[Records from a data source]
━━━

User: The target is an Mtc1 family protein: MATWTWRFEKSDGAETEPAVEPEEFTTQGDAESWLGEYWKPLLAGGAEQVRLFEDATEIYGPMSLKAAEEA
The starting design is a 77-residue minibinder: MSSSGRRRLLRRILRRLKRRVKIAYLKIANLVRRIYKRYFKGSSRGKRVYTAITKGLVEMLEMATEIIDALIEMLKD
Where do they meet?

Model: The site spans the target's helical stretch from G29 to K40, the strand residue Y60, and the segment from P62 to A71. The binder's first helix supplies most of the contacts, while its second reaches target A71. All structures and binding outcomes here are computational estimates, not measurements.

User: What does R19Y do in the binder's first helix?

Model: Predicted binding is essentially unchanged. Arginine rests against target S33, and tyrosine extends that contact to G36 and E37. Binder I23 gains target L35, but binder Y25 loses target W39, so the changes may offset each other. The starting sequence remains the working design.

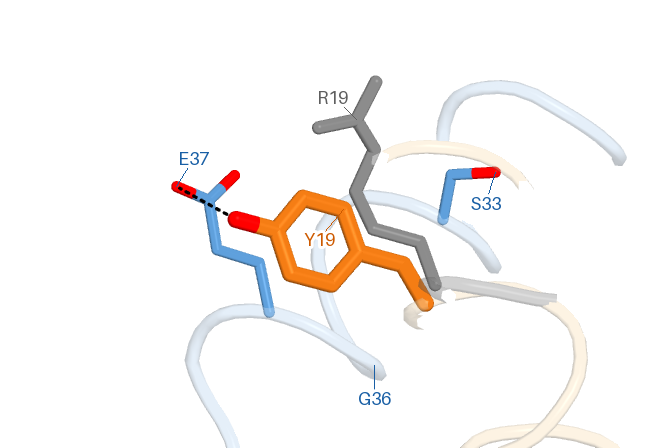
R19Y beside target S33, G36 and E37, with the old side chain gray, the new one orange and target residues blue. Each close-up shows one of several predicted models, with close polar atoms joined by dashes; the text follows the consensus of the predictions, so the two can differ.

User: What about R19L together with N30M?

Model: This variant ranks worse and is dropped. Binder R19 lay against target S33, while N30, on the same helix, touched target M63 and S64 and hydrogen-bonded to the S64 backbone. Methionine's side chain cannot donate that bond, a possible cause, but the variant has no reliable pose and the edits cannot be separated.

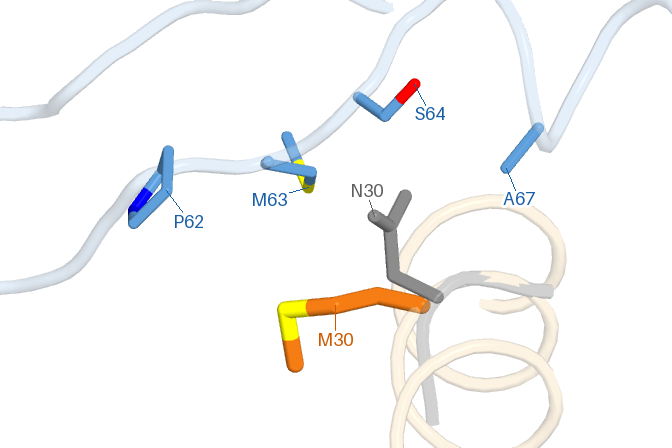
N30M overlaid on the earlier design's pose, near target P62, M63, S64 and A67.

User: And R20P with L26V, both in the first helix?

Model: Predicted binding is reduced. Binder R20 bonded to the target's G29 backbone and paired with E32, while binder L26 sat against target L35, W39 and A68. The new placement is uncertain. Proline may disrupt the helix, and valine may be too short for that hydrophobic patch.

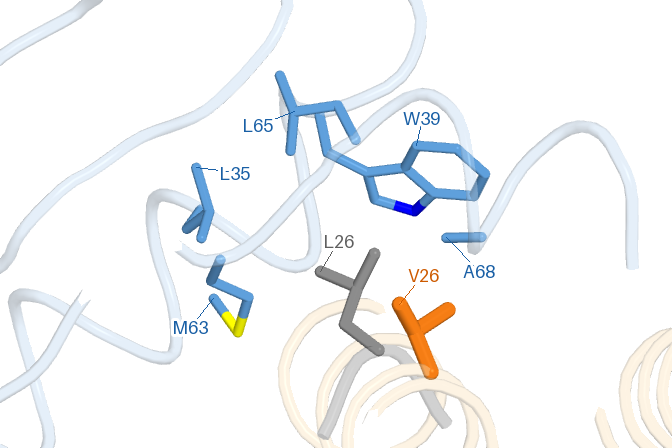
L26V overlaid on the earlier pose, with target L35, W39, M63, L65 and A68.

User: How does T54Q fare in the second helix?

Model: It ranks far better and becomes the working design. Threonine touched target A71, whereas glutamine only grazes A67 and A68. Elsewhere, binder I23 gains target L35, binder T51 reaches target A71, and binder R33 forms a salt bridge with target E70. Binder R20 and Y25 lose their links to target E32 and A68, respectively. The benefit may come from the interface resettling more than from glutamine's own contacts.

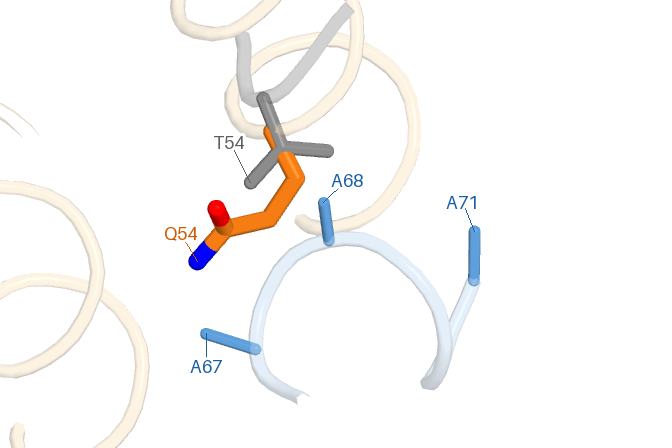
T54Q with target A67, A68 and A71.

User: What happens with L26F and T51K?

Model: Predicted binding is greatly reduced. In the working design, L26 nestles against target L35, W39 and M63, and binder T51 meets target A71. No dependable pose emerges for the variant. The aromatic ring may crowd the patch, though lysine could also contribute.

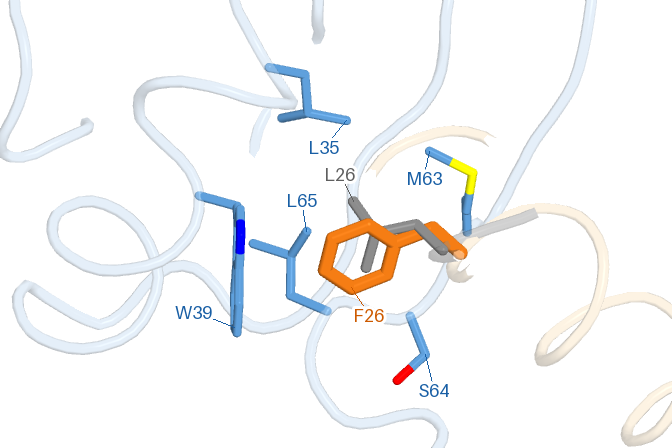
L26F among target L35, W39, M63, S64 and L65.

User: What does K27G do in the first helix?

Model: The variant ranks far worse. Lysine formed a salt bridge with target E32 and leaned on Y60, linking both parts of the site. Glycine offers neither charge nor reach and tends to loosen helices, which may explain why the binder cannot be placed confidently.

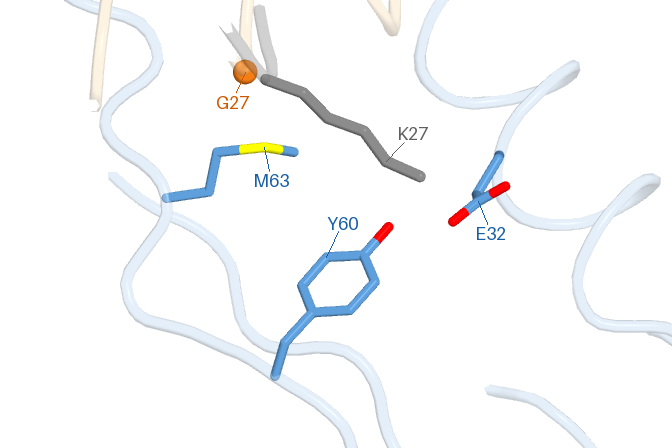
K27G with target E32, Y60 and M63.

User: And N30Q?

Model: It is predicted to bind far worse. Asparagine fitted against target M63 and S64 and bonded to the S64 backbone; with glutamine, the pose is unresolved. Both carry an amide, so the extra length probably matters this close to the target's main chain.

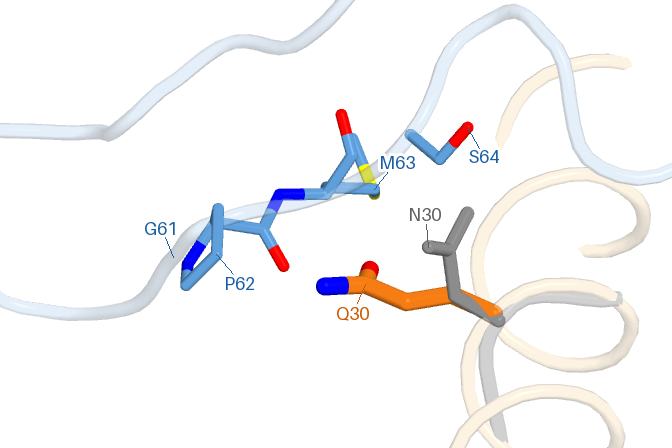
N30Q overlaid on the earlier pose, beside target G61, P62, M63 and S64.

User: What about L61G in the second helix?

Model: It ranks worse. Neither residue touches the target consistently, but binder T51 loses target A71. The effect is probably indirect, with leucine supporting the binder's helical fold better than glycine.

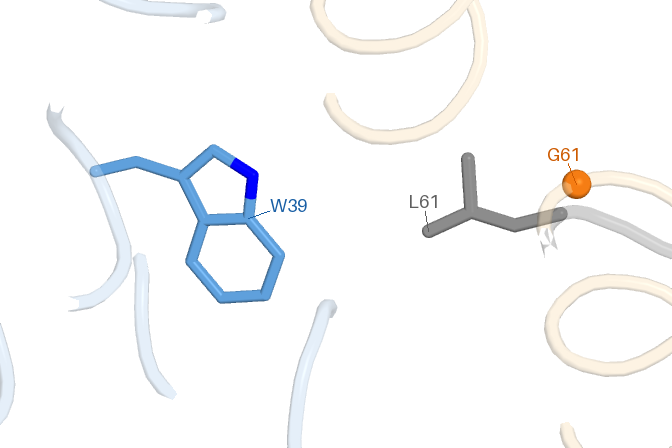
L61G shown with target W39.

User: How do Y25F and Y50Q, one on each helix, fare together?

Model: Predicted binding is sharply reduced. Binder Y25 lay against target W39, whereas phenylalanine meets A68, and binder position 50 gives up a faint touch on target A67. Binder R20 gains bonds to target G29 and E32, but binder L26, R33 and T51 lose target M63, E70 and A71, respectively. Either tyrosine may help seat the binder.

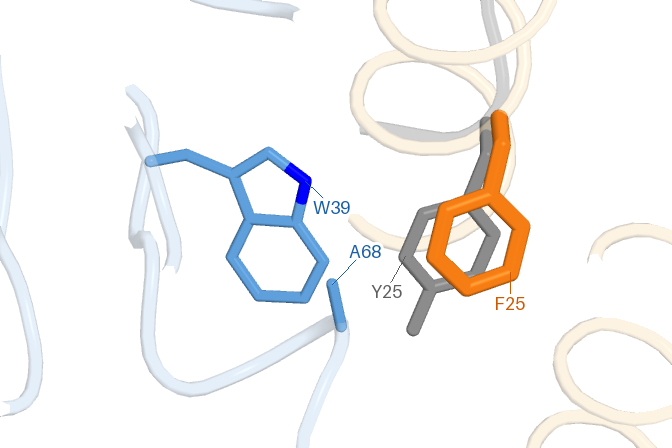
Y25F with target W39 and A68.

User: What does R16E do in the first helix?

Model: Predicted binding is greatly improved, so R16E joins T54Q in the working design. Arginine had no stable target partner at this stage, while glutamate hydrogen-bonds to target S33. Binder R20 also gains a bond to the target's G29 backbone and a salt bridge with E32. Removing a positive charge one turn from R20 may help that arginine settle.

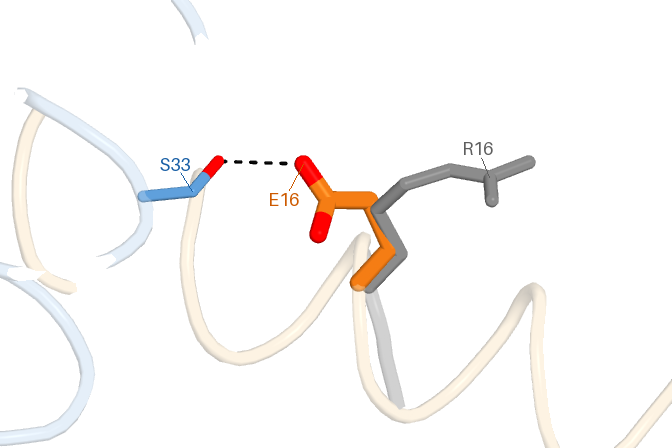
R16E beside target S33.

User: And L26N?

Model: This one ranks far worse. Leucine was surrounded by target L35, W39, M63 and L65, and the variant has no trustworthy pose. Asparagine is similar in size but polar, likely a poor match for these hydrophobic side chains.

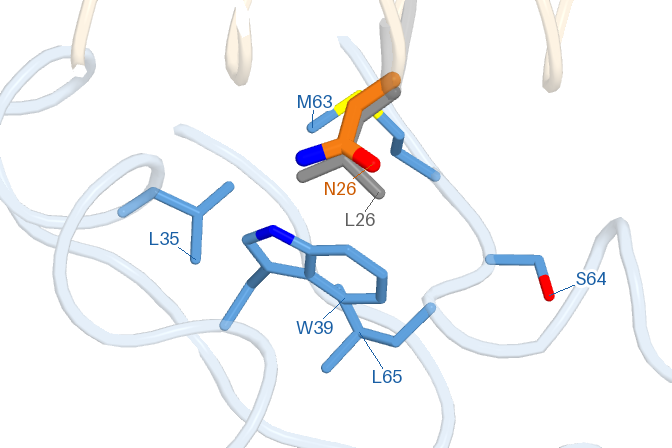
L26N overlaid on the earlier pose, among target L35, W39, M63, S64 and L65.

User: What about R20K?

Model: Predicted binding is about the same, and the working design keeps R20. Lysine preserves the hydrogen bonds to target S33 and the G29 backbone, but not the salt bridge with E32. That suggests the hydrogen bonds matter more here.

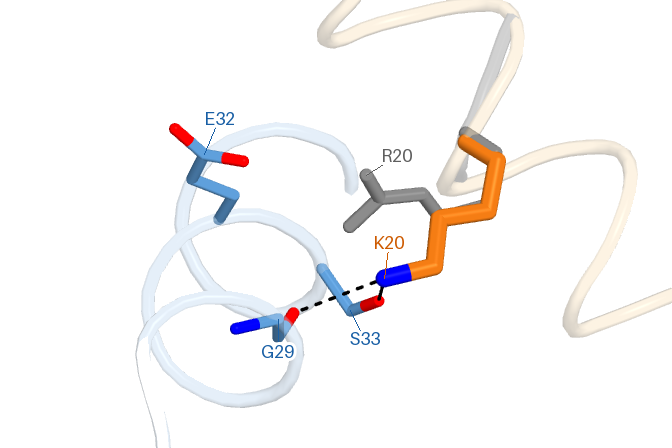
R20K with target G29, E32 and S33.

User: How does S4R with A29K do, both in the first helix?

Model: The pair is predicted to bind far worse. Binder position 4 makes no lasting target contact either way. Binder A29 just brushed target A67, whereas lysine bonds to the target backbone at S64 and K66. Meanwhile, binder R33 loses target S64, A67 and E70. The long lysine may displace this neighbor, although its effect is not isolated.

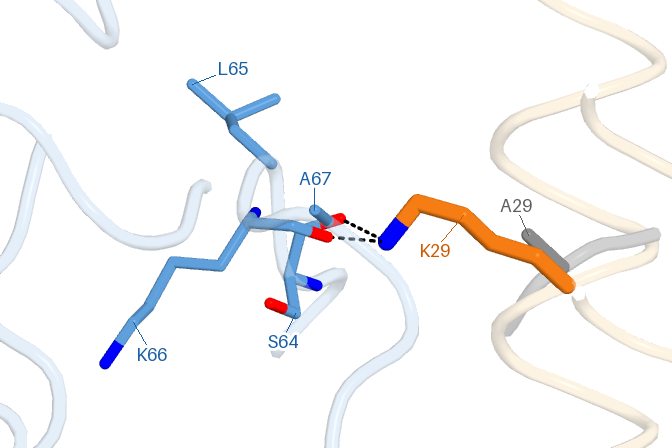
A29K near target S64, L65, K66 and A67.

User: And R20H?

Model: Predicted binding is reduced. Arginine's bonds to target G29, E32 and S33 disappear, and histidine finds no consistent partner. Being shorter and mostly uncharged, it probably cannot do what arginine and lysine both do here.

━━━

--- TASK REQUIREMENTS ---
Show me all lines in the records that contain "same".

--- RESPONSE TO THIS EXERCISE ---
Model: This variant ranks worse and is dropped. Binder R19 lay against target S33, while N30, on the same helix, touched target M63 and S64 and hydrogen-bonded to the S64 backbone. Methionine's side chain cannot donate that bond, a possible cause, but the variant has no reliable pose and the edits cannot be separated.
Model: Predicted binding is about the same, and the working design keeps R20. Lysine preserves the hydrogen bonds to target S33 and the G29 backbone, but not the salt bridge with E32. That suggests the hydrogen bonds matter more here.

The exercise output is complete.